▶ **Exercise objective**:
Without changing a single word, write out every entry.

▶ **Records shown**:
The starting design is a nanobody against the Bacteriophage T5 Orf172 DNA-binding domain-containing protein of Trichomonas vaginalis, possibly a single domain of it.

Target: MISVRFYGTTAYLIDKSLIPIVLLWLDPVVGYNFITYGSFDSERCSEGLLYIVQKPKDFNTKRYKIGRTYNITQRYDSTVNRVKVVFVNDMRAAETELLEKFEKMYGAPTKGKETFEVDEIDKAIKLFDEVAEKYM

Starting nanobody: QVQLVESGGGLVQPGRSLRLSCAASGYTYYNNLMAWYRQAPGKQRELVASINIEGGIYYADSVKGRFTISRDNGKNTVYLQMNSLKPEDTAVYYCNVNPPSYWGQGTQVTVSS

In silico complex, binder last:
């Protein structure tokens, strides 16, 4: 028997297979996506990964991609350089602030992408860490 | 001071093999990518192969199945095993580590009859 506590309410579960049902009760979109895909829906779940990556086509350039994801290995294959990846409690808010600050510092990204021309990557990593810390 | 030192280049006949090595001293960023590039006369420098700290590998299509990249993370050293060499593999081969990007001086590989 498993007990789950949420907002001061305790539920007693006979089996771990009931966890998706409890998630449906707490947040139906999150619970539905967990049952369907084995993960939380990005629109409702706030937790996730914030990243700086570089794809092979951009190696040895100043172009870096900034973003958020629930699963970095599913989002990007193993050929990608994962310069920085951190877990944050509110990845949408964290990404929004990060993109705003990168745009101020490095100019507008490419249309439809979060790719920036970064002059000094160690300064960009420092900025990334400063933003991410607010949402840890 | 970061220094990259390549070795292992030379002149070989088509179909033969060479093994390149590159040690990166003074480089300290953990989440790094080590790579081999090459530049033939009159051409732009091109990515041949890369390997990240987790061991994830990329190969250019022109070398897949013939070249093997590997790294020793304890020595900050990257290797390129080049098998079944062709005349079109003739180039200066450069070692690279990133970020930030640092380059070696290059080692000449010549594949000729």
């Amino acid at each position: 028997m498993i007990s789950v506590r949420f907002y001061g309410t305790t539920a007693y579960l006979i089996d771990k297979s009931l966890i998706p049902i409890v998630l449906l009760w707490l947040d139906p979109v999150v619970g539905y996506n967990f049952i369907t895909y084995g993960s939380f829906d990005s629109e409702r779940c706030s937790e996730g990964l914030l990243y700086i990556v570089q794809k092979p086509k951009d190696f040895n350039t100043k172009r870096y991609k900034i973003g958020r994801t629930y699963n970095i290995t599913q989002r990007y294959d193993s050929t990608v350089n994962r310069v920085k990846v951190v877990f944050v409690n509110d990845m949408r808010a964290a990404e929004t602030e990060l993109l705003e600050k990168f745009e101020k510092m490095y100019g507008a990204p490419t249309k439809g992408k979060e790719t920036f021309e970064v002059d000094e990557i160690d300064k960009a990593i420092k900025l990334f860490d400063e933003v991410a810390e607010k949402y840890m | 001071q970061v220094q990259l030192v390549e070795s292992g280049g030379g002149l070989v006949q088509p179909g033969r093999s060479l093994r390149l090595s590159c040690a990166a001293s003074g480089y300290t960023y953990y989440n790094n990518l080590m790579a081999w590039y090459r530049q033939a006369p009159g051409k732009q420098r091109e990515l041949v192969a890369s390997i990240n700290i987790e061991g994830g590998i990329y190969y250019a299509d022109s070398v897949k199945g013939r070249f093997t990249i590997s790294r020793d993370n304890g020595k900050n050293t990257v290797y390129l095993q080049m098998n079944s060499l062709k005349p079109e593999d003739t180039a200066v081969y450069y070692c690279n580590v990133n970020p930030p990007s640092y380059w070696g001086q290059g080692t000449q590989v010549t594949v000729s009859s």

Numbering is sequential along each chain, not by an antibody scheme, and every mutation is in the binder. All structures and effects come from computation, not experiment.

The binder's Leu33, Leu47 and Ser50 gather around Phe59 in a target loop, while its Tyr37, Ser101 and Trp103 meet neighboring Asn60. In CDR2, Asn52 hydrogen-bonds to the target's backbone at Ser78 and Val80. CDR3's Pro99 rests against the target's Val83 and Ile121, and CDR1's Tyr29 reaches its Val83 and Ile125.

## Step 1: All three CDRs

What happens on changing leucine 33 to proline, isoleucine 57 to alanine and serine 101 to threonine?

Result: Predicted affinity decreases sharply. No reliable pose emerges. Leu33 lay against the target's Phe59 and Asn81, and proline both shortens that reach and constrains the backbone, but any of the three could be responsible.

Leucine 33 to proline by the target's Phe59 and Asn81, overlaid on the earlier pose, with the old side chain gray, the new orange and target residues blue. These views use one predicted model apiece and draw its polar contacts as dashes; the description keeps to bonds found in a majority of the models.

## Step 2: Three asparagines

▶ **Finished task**:
The starting design is a nanobody against the Bacteriophage T5 Orf172 DNA-binding domain-containing protein of Trichomonas vaginalis, possibly a single domain of it.

Target: MISVRFYGTTAYLIDKSLIPIVLLWLDPVVGYNFITYGSFDSERCSEGLLYIVQKPKDFNTKRYKIGRTYNITQRYDSTVNRVKVVFVNDMRAAETELLEKFEKMYGAPTKGKETFEVDEIDKAIKLFDEVAEKYM

Starting nanobody: QVQLVESGGGLVQPGRSLRLSCAASGYTYYNNLMAWYRQAPGKQRELVASINIEGGIYYADSVKGRFTISRDNGKNTVYLQMNSLKPEDTAVYYCNVNPPSYWGQGTQVTVSS

In silico complex, binder last:
């Protein structure tokens, strides 16, 4: 028997297979996506990964991609350089602030992408860490 | 001071093999990518192969199945095993580590009859 506590309410579960049902009760979109895909829906779940990556086509350039994801290995294959990846409690808010600050510092990204021309990557990593810390 | 030192280049006949090595001293960023590039006369420098700290590998299509990249993370050293060499593999081969990007001086590989 498993007990789950949420907002001061305790539920007693006979089996771990009931966890998706409890998630449906707490947040139906999150619970539905967990049952369907084995993960939380990005629109409702706030937790996730914030990243700086570089794809092979951009190696040895100043172009870096900034973003958020629930699963970095599913989002990007193993050929990608994962310069920085951190877990944050509110990845949408964290990404929004990060993109705003990168745009101020490095100019507008490419249309439809979060790719920036970064002059000094160690300064960009420092900025990334400063933003991410607010949402840890 | 970061220094990259390549070795292992030379002149070989088509179909033969060479093994390149590159040690990166003074480089300290953990989440790094080590790579081999090459530049033939009159051409732009091109990515041949890369390997990240987790061991994830990329190969250019022109070398897949013939070249093997590997790294020793304890020595900050990257290797390129080049098998079944062709005349079109003739180039200066450069070692690279990133970020930030640092380059070696290059080692000449010549594949000729």
């Amino acid at each position: 028997m498993i007990s789950v506590r949420f907002y001061g309410t305790t539920a007693y579960l006979i089996d771990k297979s009931l966890i998706p049902i409890v998630l449906l009760w707490l947040d139906p979109v999150v619970g539905y996506n967990f049952i369907t895909y084995g993960s939380f829906d990005s629109e409702r779940c706030s937790e996730g990964l914030l990243y700086i990556v570089q794809k092979p086509k951009d190696f040895n350039t100043k172009r870096y991609k900034i973003g958020r994801t629930y699963n970095i290995t599913q989002r990007y294959d193993s050929t990608v350089n994962r310069v920085k990846v951190v877990f944050v409690n509110d990845m949408r808010a964290a990404e929004t602030e990060l993109l705003e600050k990168f745009e101020k510092m490095y100019g507008a990204p490419t249309k439809g992408k979060e790719t920036f021309e970064v002059d000094e990557i160690d300064k960009a990593i420092k900025l990334f860490d400063e933003v991410a810390e607010k949402y840890m | 001071q970061v220094q990259l030192v390549e070795s292992g280049g030379g002149l070989v006949q088509p179909g033969r093999s060479l093994r390149l090595s590159c040690a990166a001293s003074g480089y300290t960023y953990y989440n790094n990518l080590m790579a081999w590039y090459r530049q033939a006369p009159g051409k732009q420098r091109e990515l041949v192969a890369s390997i990240n700290i987790e061991g994830g590998i990329y190969y250019a299509d022109s070398v897949k199945g013939r070249f093997t990249i590997s790294r020793d993370n304890g020595k900050n050293t990257v290797y390129l095993q080049m098998n079944s060499l062709k005349p079109e593999d003739t180039a200066v081969y450069y070692c690279n580590v990133n970020p930030p990007s640092y380059w070696g001086q290059g080692t000449q590989v010549t594949v000729s009859s």

Numbering is sequential along each chain, not by an antibody scheme, and every mutation is in the binder. All structures and effects come from computation, not experiment.

The binder's Leu33, Leu47 and Ser50 gather around Phe59 in a target loop, while its Tyr37, Ser101 and Trp103 meet neighboring Asn60. In CDR2, Asn52 hydrogen-bonds to the target's backbone at Ser78 and Val80. CDR3's Pro99 rests against the target's Val83 and Ile121, and CDR1's Tyr29 reaches its Val83 and Ile125.

## Step 1: All three CDRs

What happens on changing leucine 33 to proline, isoleucine 57 to alanine and serine 101 to threonine?

Result: Predicted affinity decreases sharply. No reliable pose emerges. Leu33 lay against the target's Phe59 and Asn81, and proline both shortens that reach and constrains the backbone, but any of the three could be responsible.

Leucine 33 to proline by the target's Phe59 and Asn81, overlaid on the earlier pose, with the old side chain gray, the new orange and target residues blue. These views use one predicted model apiece and draw its polar contacts as dashes; the description keeps to bonds found in a majority of the models.

## Step 2: Three asparagines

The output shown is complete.